Work instruction: The answer is all of the entries below, repeated exactly and free of pictures.

[Stored dataset items]
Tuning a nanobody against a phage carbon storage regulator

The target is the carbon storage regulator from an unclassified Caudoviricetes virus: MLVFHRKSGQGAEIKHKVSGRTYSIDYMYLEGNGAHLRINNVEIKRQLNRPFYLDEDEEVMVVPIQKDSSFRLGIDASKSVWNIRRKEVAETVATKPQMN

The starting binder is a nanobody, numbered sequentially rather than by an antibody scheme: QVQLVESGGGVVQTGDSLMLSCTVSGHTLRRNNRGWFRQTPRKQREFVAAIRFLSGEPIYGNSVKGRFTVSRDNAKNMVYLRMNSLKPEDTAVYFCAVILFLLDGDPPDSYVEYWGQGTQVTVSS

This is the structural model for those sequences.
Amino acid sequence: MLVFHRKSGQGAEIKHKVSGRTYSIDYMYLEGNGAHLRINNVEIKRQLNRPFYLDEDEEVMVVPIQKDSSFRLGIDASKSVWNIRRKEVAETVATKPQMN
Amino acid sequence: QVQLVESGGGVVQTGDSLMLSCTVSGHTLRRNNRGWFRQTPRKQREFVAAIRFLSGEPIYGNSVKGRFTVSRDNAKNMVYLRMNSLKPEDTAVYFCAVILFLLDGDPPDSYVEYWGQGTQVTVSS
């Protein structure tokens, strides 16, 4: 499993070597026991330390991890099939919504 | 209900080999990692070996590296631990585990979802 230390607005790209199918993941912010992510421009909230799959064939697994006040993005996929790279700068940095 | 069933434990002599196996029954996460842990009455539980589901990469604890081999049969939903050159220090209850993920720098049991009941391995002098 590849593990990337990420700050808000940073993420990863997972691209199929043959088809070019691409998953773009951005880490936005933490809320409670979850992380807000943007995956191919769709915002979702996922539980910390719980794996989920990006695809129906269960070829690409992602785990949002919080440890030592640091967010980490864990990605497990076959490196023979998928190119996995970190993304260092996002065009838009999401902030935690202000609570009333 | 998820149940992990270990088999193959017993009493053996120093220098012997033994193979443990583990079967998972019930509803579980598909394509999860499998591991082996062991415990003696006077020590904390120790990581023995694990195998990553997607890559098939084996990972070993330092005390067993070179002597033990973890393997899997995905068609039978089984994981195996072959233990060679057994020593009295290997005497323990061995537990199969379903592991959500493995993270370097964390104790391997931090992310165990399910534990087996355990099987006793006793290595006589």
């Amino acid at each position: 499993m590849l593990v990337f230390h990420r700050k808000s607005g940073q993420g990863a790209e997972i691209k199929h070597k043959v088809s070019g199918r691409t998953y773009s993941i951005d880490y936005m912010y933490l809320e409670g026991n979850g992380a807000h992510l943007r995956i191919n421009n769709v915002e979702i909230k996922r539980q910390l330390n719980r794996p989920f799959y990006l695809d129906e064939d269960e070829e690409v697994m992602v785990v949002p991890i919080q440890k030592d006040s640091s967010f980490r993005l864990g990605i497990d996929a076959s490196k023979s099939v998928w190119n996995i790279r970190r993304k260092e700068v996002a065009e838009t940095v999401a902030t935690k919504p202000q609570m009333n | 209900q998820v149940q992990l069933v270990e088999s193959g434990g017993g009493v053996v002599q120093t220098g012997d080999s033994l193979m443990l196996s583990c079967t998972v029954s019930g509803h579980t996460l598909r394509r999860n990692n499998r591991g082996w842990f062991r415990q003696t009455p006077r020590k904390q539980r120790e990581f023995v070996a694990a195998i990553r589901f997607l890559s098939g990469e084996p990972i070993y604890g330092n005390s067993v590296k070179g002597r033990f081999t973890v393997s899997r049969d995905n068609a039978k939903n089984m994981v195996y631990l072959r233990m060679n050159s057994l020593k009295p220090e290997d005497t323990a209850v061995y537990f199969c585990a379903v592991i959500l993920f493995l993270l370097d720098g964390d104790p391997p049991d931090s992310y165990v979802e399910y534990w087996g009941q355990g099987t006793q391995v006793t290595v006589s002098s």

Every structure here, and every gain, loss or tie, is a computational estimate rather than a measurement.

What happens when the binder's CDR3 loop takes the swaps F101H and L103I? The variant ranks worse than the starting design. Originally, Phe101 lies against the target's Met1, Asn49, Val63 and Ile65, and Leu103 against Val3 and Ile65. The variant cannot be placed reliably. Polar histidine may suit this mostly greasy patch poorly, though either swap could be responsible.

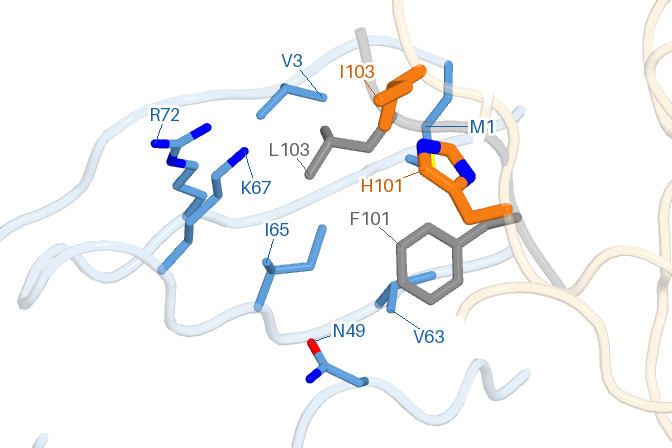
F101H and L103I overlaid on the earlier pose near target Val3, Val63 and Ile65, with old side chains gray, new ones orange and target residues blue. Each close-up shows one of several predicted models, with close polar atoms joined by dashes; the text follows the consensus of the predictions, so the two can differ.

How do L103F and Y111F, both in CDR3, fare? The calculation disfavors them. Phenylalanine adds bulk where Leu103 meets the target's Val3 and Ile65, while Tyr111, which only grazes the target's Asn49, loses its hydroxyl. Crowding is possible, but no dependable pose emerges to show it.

Result below:
Tuning a nanobody against a phage carbon storage regulator

The target is the carbon storage regulator from an unclassified Caudoviricetes virus: MLVFHRKSGQGAEIKHKVSGRTYSIDYMYLEGNGAHLRINNVEIKRQLNRPFYLDEDEEVMVVPIQKDSSFRLGIDASKSVWNIRRKEVAETVATKPQMN

The starting binder is a nanobody, numbered sequentially rather than by an antibody scheme: QVQLVESGGGVVQTGDSLMLSCTVSGHTLRRNNRGWFRQTPRKQREFVAAIRFLSGEPIYGNSVKGRFTVSRDNAKNMVYLRMNSLKPEDTAVYFCAVILFLLDGDPPDSYVEYWGQGTQVTVSS

This is the structural model for those sequences.
Amino acid sequence: MLVFHRKSGQGAEIKHKVSGRTYSIDYMYLEGNGAHLRINNVEIKRQLNRPFYLDEDEEVMVVPIQKDSSFRLGIDASKSVWNIRRKEVAETVATKPQMN
Amino acid sequence: QVQLVESGGGVVQTGDSLMLSCTVSGHTLRRNNRGWFRQTPRKQREFVAAIRFLSGEPIYGNSVKGRFTVSRDNAKNMVYLRMNSLKPEDTAVYFCAVILFLLDGDPPDSYVEYWGQGTQVTVSS
């Protein structure tokens, strides 16, 4: 499993070597026991330390991890099939919504 | 209900080999990692070996590296631990585990979802 230390607005790209199918993941912010992510421009909230799959064939697994006040993005996929790279700068940095 | 069933434990002599196996029954996460842990009455539980589901990469604890081999049969939903050159220090209850993920720098049991009941391995002098 590849593990990337990420700050808000940073993420990863997972691209199929043959088809070019691409998953773009951005880490936005933490809320409670979850992380807000943007995956191919769709915002979702996922539980910390719980794996989920990006695809129906269960070829690409992602785990949002919080440890030592640091967010980490864990990605497990076959490196023979998928190119996995970190993304260092996002065009838009999401902030935690202000609570009333 | 998820149940992990270990088999193959017993009493053996120093220098012997033994193979443990583990079967998972019930509803579980598909394509999860499998591991082996062991415990003696006077020590904390120790990581023995694990195998990553997607890559098939084996990972070993330092005390067993070179002597033990973890393997899997995905068609039978089984994981195996072959233990060679057994020593009295290997005497323990061995537990199969379903592991959500493995993270370097964390104790391997931090992310165990399910534990087996355990099987006793006793290595006589």
């Amino acid at each position: 499993m590849l593990v990337f230390h990420r700050k808000s607005g940073q993420g990863a790209e997972i691209k199929h070597k043959v088809s070019g199918r691409t998953y773009s993941i951005d880490y936005m912010y933490l809320e409670g026991n979850g992380a807000h992510l943007r995956i191919n421009n769709v915002e979702i909230k996922r539980q910390l330390n719980r794996p989920f799959y990006l695809d129906e064939d269960e070829e690409v697994m992602v785990v949002p991890i919080q440890k030592d006040s640091s967010f980490r993005l864990g990605i497990d996929a076959s490196k023979s099939v998928w190119n996995i790279r970190r993304k260092e700068v996002a065009e838009t940095v999401a902030t935690k919504p202000q609570m009333n | 209900q998820v149940q992990l069933v270990e088999s193959g434990g017993g009493v053996v002599q120093t220098g012997d080999s033994l193979m443990l196996s583990c079967t998972v029954s019930g509803h579980t996460l598909r394509r999860n990692n499998r591991g082996w842990f062991r415990q003696t009455p006077r020590k904390q539980r120790e990581f023995v070996a694990a195998i990553r589901f997607l890559s098939g990469e084996p990972i070993y604890g330092n005390s067993v590296k070179g002597r033990f081999t973890v393997s899997r049969d995905n068609a039978k939903n089984m994981v195996y631990l072959r233990m060679n050159s057994l020593k009295p220090e290997d005497t323990a209850v061995y537990f199969c585990a379903v592991i959500l993920f493995l993270l370097d720098g964390d104790p391997p049991d931090s992310y165990v979802e399910y534990w087996g009941q355990g099987t006793q391995v006793t290595v006589s002098s």

Every structure here, and every gain, loss or tie, is a computational estimate rather than a measurement.

What happens when the binder's CDR3 loop takes the swaps F101H and L103I? The variant ranks worse than the starting design. Originally, Phe101 lies against the target's Met1, Asn49, Val63 and Ile65, and Leu103 against Val3 and Ile65. The variant cannot be placed reliably. Polar histidine may suit this mostly greasy patch poorly, though either swap could be responsible.

F101H and L103I overlaid on the earlier pose near target Val3, Val63 and Ile65, with old side chains gray, new ones orange and target residues blue. Each close-up shows one of several predicted models, with close polar atoms joined by dashes; the text follows the consensus of the predictions, so the two can differ.

How do L103F and Y111F, both in CDR3, fare? The calculation disfavors them. Phenylalanine adds bulk where Leu103 meets the target's Val3 and Ile65, while Tyr111, which only grazes the target's Asn49, loses its hydroxyl. Crowding is possible, but no dependable pose emerges to show it.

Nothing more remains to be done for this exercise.